*To do:*
The response should repeat word for word every line below from the one with "Result: this candidate" to the one with "Result: the calculation", inclusive, and nothing else; leave pictures out.

[Collection entries]
★ ★ ★ ★

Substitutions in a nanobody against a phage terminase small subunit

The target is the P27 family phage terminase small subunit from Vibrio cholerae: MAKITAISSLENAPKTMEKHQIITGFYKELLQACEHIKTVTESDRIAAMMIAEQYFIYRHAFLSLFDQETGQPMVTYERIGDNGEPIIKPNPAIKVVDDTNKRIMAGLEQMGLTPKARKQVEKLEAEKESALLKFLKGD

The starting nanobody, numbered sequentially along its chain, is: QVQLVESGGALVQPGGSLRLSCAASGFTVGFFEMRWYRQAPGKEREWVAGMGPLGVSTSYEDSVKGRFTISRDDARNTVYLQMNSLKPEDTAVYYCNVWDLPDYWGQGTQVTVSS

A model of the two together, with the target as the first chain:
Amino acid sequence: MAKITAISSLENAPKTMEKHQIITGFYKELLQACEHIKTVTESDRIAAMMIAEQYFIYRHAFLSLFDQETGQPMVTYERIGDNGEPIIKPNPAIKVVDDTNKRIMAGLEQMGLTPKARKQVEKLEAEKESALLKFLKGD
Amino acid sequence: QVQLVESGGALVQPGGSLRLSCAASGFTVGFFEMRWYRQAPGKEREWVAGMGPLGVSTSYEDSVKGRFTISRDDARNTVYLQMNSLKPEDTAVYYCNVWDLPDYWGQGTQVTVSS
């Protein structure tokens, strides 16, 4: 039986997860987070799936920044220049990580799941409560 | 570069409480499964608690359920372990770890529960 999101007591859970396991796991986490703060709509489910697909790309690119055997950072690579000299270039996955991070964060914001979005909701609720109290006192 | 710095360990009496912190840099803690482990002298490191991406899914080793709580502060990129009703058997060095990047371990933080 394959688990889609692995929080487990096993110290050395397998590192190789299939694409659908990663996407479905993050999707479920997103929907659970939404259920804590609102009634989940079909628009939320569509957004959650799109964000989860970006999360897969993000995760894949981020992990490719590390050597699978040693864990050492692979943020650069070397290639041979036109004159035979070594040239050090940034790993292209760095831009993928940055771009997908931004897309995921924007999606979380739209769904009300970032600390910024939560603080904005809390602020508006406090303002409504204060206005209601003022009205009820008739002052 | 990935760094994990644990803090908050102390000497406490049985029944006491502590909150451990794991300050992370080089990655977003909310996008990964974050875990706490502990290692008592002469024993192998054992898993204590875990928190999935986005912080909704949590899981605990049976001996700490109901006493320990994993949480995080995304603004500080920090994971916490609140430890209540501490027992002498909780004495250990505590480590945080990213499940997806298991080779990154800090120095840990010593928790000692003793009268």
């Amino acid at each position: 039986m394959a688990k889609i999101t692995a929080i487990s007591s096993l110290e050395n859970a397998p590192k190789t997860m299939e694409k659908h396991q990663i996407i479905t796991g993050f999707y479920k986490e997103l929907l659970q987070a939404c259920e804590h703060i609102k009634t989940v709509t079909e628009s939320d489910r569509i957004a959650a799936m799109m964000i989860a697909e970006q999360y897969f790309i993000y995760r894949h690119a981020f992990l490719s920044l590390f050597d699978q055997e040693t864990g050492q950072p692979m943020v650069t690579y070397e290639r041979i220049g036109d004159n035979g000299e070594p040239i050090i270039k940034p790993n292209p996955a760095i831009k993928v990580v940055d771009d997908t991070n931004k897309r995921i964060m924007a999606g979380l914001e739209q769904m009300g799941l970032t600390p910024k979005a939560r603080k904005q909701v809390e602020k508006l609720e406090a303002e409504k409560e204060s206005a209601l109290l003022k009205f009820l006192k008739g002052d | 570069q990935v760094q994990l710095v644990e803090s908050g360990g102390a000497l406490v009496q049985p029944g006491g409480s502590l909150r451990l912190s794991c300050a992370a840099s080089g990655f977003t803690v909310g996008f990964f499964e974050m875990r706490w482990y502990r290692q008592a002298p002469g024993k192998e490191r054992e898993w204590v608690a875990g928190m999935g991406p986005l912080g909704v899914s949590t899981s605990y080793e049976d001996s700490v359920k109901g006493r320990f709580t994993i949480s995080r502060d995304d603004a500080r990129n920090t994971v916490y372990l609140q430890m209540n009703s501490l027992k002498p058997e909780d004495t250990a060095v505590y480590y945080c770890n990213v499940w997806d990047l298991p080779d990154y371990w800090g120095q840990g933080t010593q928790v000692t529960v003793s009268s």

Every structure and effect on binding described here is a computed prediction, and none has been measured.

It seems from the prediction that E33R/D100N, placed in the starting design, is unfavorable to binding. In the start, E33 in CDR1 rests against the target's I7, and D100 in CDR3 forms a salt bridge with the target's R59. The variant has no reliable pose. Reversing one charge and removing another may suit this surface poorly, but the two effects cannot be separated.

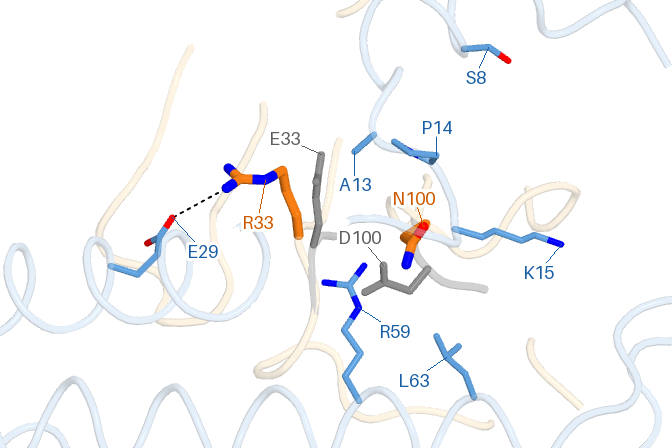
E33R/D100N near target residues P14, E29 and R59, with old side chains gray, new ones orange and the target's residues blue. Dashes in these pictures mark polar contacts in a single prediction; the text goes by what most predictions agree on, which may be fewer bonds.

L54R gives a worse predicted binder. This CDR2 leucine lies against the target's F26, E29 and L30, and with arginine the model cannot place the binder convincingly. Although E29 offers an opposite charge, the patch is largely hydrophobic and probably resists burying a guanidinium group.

★ ★ ★ ★

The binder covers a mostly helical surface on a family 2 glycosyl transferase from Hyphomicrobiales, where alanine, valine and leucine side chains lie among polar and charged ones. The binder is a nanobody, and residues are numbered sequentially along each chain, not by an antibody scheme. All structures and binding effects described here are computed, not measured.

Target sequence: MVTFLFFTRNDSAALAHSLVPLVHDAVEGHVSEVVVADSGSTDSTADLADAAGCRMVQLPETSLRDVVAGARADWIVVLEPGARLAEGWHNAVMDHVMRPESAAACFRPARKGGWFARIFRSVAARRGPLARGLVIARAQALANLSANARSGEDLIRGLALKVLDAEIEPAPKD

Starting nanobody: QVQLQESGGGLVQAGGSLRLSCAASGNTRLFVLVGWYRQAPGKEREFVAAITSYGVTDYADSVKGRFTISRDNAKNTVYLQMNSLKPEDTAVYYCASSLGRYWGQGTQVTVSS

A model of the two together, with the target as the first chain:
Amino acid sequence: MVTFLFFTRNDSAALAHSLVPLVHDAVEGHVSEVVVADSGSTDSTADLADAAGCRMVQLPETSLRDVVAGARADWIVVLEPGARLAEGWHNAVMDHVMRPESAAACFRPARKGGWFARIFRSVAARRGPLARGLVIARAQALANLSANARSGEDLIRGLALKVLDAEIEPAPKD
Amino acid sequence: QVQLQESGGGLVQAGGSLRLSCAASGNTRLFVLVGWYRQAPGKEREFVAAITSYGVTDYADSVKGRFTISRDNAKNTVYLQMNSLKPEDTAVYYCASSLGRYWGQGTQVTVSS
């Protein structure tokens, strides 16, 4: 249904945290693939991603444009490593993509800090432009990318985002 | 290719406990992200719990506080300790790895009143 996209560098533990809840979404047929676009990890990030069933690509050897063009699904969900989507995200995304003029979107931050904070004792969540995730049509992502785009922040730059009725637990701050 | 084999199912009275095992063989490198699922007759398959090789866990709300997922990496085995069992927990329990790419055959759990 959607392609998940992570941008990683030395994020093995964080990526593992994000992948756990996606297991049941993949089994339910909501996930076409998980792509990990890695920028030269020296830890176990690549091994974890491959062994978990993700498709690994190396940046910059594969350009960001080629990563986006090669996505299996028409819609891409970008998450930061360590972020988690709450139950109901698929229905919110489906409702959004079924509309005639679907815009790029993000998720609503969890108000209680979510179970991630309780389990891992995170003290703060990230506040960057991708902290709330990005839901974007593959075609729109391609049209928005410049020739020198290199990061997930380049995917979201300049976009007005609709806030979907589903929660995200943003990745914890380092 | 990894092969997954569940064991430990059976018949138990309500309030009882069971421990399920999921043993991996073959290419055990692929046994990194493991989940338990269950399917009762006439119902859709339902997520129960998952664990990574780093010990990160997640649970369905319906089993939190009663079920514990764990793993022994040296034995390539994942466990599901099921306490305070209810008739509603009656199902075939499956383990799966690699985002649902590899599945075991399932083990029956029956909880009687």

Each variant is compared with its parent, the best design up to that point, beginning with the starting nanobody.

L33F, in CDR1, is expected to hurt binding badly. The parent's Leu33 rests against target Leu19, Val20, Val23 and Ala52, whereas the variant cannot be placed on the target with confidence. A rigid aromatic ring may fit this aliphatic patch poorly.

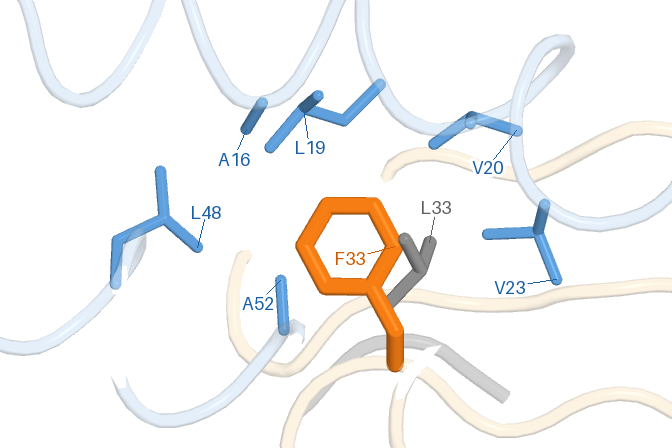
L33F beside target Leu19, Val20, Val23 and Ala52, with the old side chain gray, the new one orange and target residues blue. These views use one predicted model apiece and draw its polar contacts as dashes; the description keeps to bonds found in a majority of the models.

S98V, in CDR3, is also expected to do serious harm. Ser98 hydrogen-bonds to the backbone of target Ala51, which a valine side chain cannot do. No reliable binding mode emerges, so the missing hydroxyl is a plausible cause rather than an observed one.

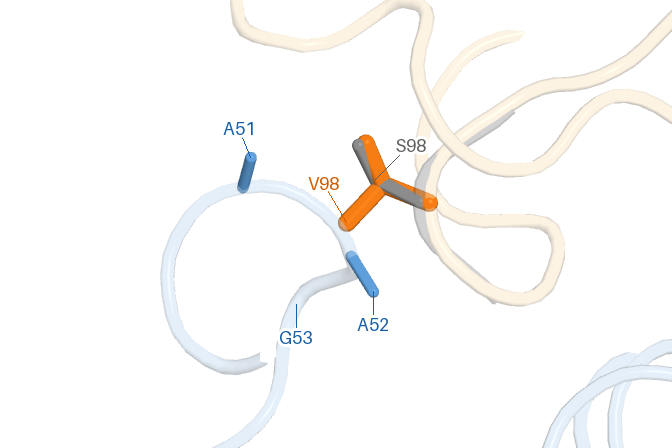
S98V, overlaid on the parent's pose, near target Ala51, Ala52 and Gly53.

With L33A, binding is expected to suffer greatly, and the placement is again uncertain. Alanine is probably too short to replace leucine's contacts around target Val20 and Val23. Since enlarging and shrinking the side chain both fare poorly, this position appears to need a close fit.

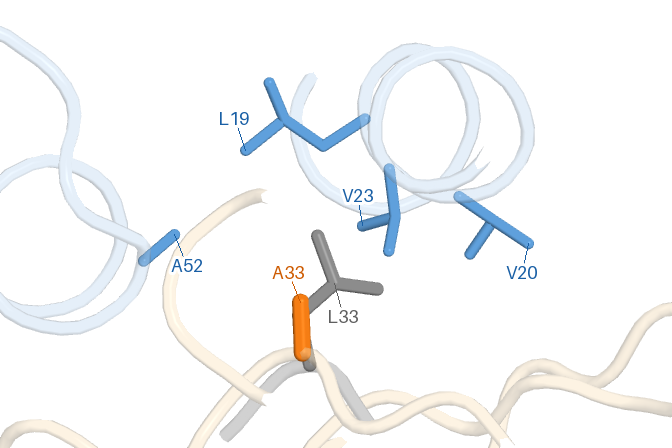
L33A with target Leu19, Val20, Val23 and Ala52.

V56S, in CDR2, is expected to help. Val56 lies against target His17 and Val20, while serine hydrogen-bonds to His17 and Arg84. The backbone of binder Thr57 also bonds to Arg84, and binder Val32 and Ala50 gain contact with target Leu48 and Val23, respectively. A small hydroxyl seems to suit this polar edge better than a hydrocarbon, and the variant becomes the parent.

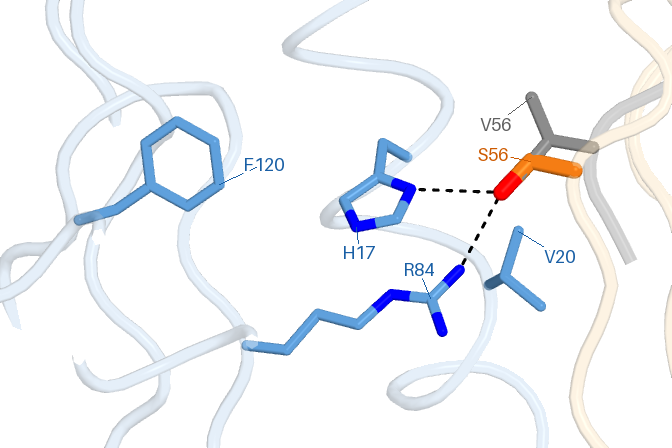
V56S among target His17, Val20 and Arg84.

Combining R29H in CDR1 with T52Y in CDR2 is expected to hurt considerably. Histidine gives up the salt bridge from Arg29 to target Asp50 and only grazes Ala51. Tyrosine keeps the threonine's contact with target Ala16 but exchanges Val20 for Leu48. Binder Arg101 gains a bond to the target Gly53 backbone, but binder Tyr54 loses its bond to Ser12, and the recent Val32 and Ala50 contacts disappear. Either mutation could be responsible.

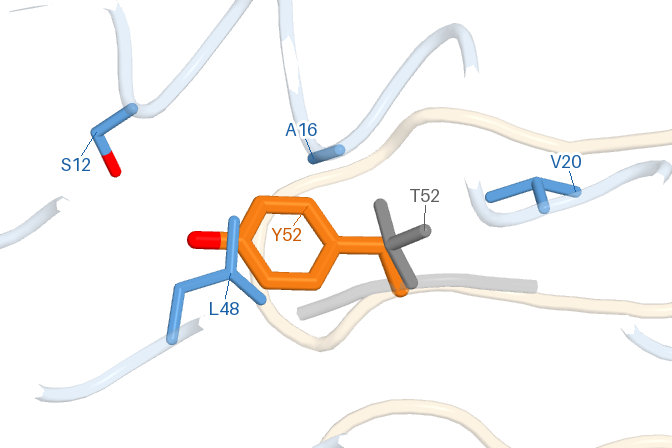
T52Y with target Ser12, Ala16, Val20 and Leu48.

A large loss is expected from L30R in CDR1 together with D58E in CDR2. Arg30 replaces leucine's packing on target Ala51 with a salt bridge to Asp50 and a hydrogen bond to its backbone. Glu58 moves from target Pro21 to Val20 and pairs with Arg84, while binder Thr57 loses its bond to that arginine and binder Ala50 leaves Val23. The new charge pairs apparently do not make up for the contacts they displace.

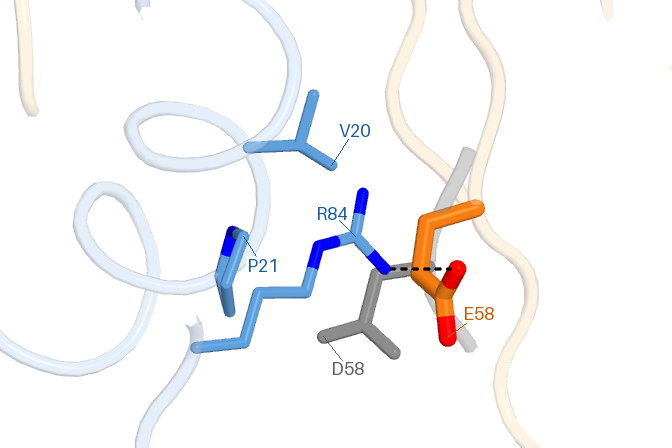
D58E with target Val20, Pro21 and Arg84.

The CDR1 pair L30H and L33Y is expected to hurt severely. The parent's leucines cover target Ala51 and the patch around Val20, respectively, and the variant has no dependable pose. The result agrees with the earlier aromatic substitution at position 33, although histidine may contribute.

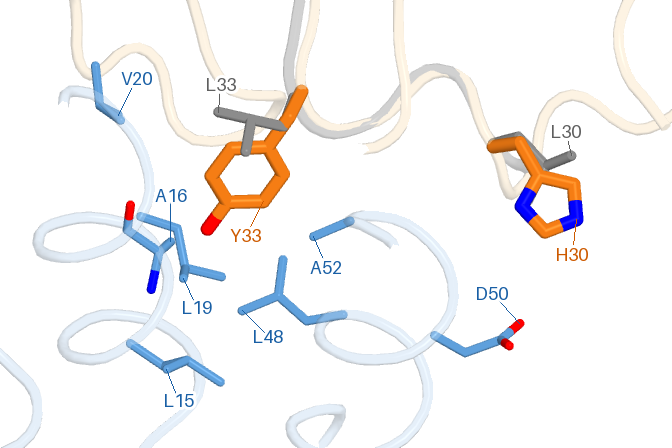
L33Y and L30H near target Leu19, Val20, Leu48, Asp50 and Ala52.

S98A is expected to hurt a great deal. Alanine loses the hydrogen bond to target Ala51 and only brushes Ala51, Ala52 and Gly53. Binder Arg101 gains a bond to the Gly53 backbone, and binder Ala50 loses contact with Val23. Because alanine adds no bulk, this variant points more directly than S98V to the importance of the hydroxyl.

★ ★ ★ ★

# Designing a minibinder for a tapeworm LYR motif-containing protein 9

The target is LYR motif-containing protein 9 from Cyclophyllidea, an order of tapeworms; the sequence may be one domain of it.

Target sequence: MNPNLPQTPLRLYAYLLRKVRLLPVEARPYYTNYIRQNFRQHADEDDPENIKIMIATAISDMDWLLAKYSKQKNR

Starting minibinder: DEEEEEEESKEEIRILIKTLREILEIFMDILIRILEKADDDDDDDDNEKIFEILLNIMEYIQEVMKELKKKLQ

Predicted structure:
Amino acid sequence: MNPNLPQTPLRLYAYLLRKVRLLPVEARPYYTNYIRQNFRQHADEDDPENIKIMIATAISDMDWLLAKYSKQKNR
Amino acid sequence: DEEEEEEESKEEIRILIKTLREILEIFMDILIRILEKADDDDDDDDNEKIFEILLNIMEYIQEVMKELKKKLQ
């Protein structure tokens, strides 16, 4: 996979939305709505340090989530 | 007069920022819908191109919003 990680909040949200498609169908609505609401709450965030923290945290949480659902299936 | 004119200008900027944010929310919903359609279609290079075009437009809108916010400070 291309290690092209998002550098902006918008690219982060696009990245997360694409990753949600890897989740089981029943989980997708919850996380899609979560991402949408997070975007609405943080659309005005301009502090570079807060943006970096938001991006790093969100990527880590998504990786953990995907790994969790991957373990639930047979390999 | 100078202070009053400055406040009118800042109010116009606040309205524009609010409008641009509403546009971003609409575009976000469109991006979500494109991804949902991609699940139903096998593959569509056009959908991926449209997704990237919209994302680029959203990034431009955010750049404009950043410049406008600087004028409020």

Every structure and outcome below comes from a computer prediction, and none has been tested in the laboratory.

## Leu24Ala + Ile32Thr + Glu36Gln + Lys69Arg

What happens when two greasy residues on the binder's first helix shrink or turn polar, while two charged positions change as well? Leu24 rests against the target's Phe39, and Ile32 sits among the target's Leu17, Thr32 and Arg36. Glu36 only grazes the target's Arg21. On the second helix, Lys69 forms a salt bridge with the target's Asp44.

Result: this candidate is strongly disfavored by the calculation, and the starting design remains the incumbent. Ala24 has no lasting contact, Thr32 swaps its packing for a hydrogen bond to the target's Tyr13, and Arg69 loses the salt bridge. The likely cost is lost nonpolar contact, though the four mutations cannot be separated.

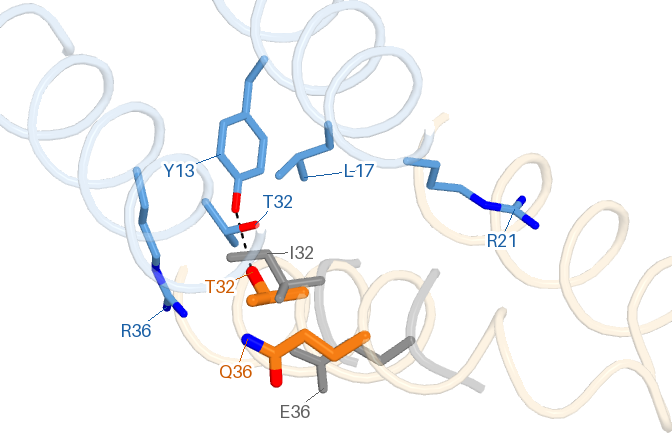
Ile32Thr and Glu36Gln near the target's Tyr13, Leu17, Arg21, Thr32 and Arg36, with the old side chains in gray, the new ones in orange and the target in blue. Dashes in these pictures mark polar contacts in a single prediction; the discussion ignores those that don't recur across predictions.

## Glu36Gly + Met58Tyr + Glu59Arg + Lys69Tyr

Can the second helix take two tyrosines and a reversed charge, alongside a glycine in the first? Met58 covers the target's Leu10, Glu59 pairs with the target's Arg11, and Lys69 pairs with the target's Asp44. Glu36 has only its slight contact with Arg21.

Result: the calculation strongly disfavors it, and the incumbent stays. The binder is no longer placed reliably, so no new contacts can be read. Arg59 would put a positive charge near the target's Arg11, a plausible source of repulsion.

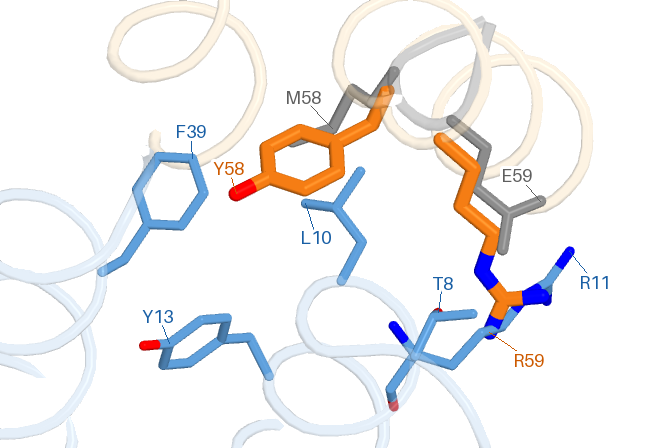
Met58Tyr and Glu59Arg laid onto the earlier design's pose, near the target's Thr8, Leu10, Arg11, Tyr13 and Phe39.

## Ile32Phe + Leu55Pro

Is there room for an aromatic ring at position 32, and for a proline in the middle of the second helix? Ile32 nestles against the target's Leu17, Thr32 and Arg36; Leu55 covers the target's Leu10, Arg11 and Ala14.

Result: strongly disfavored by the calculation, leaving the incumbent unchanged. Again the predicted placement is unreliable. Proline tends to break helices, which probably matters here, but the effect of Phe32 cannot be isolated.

★ ★ ★ ★

*Response for this exercise:*
Result: this candidate is strongly disfavored by the calculation, and the starting design remains the incumbent. Ala24 has no lasting contact, Thr32 swaps its packing for a hydrogen bond to the target's Tyr13, and Arg69 loses the salt bridge. The likely cost is lost nonpolar contact, though the four mutations cannot be separated.

Ile32Thr and Glu36Gln near the target's Tyr13, Leu17, Arg21, Thr32 and Arg36, with the old side chains in gray, the new ones in orange and the target in blue. Dashes in these pictures mark polar contacts in a single prediction; the discussion ignores those that don't recur across predictions.

## Glu36Gly + Met58Tyr + Glu59Arg + Lys69Tyr

Can the second helix take two tyrosines and a reversed charge, alongside a glycine in the first? Met58 covers the target's Leu10, Glu59 pairs with the target's Arg11, and Lys69 pairs with the target's Asp44. Glu36 has only its slight contact with Arg21.

Result: the calculation strongly disfavors it, and the incumbent stays. The binder is no longer placed reliably, so no new contacts can be read. Arg59 would put a positive charge near the target's Arg11, a plausible source of repulsion.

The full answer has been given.